Earth to Echo suffers from the problems you might expect: namely, adhering to the E.T. formula a little too closely for its own good. It also uses found footage techniques, which means you should probably pack your Dramamine. Combining these two ideas makes for a rather shopworn experience, as we count off the beats of Steven Spielberg’s masterpiece that Earth to Echo simply can’t get away from, no matter how many YouTube friendly nudges it makes.
More’s the pity because, when you get past that, the film actually has some real assets in its corner. The kids at the heart of it all are quite sweet, showing an authenticity you rarely see in movies these days.
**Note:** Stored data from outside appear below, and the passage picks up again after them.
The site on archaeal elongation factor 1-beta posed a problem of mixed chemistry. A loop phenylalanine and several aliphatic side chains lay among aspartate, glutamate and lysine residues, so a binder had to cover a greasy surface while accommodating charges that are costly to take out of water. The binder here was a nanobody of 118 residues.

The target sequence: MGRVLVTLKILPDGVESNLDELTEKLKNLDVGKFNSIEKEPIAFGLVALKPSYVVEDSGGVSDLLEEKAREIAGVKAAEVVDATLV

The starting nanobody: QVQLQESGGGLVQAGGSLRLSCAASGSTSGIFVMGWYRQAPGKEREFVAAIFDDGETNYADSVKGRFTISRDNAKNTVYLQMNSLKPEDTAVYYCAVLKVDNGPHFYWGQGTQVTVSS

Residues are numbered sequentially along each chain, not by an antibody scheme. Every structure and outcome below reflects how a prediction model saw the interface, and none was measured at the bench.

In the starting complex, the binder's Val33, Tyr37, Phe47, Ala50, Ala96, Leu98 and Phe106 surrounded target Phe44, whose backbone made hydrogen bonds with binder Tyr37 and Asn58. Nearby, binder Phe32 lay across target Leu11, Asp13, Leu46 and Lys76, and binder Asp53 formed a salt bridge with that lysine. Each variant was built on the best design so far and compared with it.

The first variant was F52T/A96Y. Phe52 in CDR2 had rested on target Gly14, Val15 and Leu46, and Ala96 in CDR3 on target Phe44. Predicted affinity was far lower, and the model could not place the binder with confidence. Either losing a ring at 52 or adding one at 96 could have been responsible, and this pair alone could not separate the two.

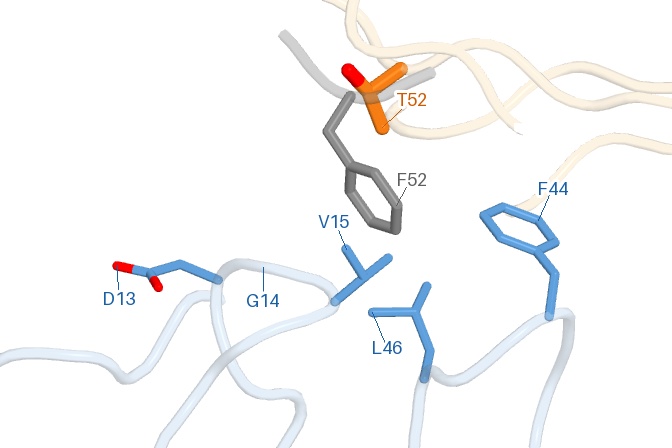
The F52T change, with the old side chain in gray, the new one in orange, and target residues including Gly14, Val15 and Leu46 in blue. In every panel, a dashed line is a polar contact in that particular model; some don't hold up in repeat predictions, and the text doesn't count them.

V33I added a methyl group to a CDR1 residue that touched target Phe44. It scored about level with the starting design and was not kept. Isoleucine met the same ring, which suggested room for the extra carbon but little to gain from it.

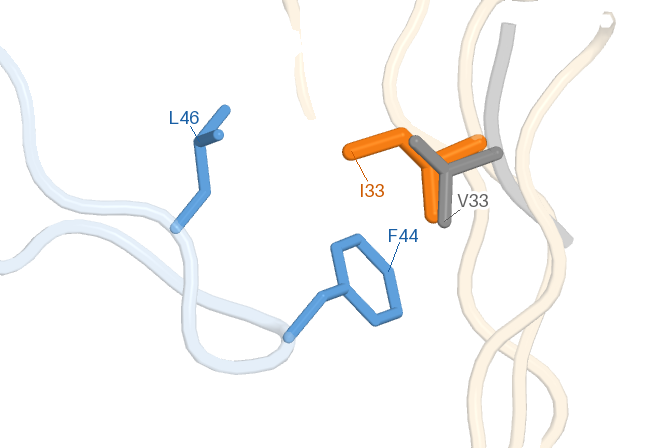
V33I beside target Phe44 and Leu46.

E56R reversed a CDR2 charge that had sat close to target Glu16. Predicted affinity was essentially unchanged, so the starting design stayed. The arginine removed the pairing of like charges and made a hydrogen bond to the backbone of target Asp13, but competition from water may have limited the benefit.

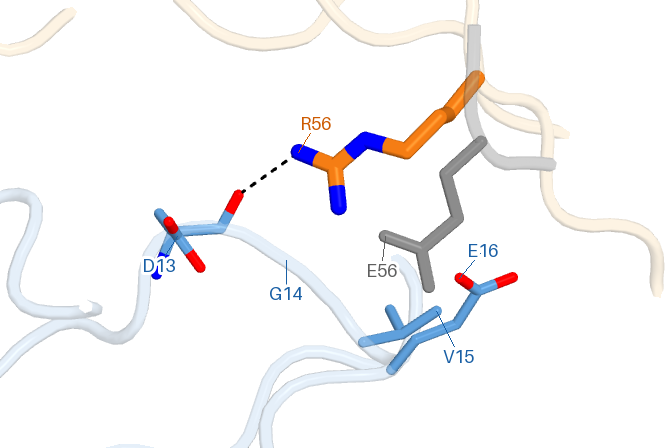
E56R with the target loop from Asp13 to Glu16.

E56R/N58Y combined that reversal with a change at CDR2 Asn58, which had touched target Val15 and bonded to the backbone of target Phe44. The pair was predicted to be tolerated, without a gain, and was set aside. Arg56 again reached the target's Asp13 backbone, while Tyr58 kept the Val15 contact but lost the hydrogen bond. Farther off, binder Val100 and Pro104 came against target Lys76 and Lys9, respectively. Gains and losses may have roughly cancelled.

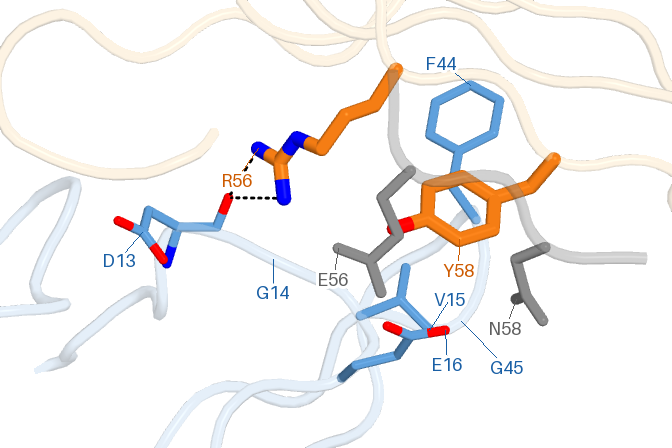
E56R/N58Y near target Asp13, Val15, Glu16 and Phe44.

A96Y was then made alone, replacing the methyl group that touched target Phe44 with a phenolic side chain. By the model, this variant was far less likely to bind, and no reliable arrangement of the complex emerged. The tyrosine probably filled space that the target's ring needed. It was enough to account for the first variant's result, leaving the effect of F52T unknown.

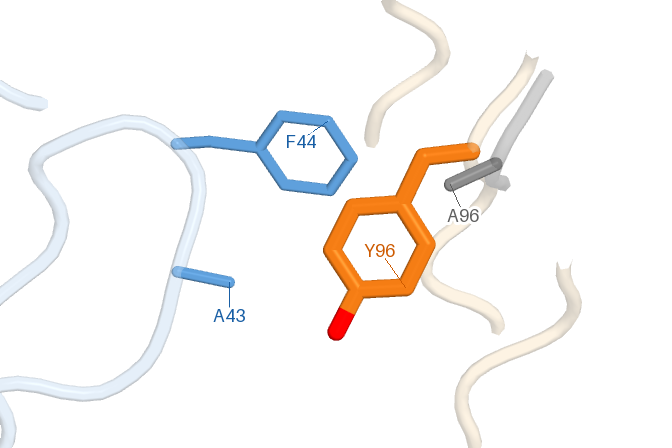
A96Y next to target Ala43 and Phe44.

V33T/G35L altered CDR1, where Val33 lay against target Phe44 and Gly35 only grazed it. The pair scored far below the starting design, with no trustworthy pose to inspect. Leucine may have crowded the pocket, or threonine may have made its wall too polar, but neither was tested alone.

Earth to Echo also has some amorphous ideas about life in a post-Millennial world, where electronics define communication and distance is supremely relative. They don’t quite gel, but you can see the start of something that might have pushed the film above its derivative roots.
Beyond that, the primary joys come from watching the main characters interact with each other in the midst of a not-so-mysterious mystery. Their Nevada neighborhood is due for demolition to make way for a freeway bypass, forcing their parents to move and scattering their tight-knit group to the winds. That’s before their phones start going haywire, flashing cryptic directions to a spot in the desert where a visitor from somewhere else could use a little help…
Director Dave Green comes from outside the studio system, and his efforts here display the kind of enthusiasm and love for filmmaking we need more of. He understands how scary the adult world can be, and how finding something that only you can understand touches some very deep parts of a 10-year-old’s heart. His chosen format helps him construct a viable story on comparatively little budget, despite the fact that he resorts to cheats and shortcuts far more than he should. The narrator (Brian “Astro” Bradley) routinely interrupts the story with a hand-waving voiceover, as well as setting up the usual “I record everything” shtick that lets Earth to Echo wander around with shaky cams. The format got the project to the finish line, but it can’t establish the distinctiveness that it needs. Found footage outlived its novelty value long ago, and now constitutes an obstacle to be overcome rather than a viable creative statement.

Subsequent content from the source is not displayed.